Süddeutsche Zeitung

Propaganda im Ukraine-Konflikt:Ex-Pornodarstellerin will keine russische Märtyrerin sein

  • Eine russische Hilfsorganisation behauptet, die Krankenschwester "Sascha Serowa" sei von ukrainischen Soldaten getötet worden.
  • Das Foto zeigt jedoch die ehemalige Pornodarstellerin Sasha Grey aus den USA. Grey hatte in der Vergangenheit ihre Solidarität mit der Regierung der Ukraine geäußert.
  • Unser Überblick zeigt: Nicht jede Propaganda ist so leicht zu durchschauen.

Von Antonie Rietzschel

Sascha Serowa ist tot. Ukrainische Soldaten sollen die Krankenschwester gefangen genommen, verhöhnt und dann mit einer Axt geköpft haben. So beschreibt es "Hilfe für Donbass" auf VKontakte, dem russischen Facebook. Bei "Hilfe für Donbass" handelt es sich eigenen Angaben nach um eine Hilfsorganisation aus Moskau, die Kleidung und Medikamente für die Kämpfer in Luhansk sammelt.

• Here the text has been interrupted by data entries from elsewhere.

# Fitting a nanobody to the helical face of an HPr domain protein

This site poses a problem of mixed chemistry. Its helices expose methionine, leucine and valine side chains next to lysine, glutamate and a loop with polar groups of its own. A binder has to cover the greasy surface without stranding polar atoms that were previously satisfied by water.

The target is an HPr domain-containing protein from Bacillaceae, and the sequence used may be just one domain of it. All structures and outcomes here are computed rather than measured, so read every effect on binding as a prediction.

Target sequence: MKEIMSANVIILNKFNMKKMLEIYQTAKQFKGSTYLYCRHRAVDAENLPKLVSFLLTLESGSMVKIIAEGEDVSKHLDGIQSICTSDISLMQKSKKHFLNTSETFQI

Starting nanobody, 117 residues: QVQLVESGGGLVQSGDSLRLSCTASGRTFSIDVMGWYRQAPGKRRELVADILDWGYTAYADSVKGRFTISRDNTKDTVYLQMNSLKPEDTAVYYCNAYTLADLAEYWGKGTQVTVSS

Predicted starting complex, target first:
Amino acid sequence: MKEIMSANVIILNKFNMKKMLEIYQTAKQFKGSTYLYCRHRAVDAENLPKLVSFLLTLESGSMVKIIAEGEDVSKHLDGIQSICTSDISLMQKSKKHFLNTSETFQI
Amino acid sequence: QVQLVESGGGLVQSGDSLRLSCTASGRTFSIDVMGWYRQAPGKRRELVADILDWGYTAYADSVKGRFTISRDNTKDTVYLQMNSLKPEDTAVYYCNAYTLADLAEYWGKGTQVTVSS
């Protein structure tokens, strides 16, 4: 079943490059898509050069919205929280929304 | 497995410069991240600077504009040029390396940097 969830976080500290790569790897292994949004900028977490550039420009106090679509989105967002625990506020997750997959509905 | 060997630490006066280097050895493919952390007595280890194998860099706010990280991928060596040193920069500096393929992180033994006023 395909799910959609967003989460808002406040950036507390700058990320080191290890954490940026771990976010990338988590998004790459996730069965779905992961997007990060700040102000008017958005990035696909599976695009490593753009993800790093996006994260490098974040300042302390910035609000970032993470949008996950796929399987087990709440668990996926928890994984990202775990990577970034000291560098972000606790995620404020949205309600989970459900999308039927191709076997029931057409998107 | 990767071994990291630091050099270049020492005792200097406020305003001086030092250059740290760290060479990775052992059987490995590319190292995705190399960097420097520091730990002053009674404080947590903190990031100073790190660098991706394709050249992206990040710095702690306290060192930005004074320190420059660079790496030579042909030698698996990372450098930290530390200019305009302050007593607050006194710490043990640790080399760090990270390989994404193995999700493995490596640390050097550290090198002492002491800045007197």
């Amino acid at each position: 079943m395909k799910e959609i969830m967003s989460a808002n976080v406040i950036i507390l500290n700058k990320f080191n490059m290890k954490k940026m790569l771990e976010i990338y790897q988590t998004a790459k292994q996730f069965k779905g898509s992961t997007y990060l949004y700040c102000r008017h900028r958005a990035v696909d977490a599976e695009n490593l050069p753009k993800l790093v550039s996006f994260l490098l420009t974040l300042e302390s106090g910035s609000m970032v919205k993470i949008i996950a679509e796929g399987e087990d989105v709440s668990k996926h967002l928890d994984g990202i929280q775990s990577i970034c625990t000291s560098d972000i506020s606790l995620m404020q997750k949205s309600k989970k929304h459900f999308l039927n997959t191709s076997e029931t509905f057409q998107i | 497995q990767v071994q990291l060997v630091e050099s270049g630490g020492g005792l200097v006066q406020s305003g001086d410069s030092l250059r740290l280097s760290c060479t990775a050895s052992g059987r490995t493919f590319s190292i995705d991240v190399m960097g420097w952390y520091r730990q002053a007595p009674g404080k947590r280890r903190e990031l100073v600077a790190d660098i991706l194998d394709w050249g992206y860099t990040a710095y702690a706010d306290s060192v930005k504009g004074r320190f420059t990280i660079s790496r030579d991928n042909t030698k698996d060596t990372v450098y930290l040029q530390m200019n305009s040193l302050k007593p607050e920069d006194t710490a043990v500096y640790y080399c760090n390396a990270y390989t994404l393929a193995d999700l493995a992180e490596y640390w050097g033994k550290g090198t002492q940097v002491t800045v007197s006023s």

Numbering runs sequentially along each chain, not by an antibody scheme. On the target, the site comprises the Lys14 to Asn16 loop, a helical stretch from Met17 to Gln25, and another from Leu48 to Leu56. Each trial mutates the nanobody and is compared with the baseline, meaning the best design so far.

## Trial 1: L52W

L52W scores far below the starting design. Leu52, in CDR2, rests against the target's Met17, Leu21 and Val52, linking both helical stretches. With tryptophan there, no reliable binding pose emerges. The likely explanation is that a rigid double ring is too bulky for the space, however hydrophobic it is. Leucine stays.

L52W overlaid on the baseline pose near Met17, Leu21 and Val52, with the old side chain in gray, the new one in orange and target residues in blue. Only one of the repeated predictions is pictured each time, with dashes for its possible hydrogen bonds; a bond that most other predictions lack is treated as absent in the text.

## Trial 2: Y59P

Auf ihrer VKontakte-Seite veröffentlichen sie auch immer wieder angebliche Heldengeschichten. Die von Sascha Serowa hat mittlerweile mehr als 5000 Likes. Ein Foto zeigt sie als junge hübsche Frau mit langen braunen Haaren, ein leises Lächeln auf den Lippen. Genau diese Frau heißt jedoch weder Sascha Serowa, noch ist sie Krankenschwester. Und tot ist sie schon gar nicht.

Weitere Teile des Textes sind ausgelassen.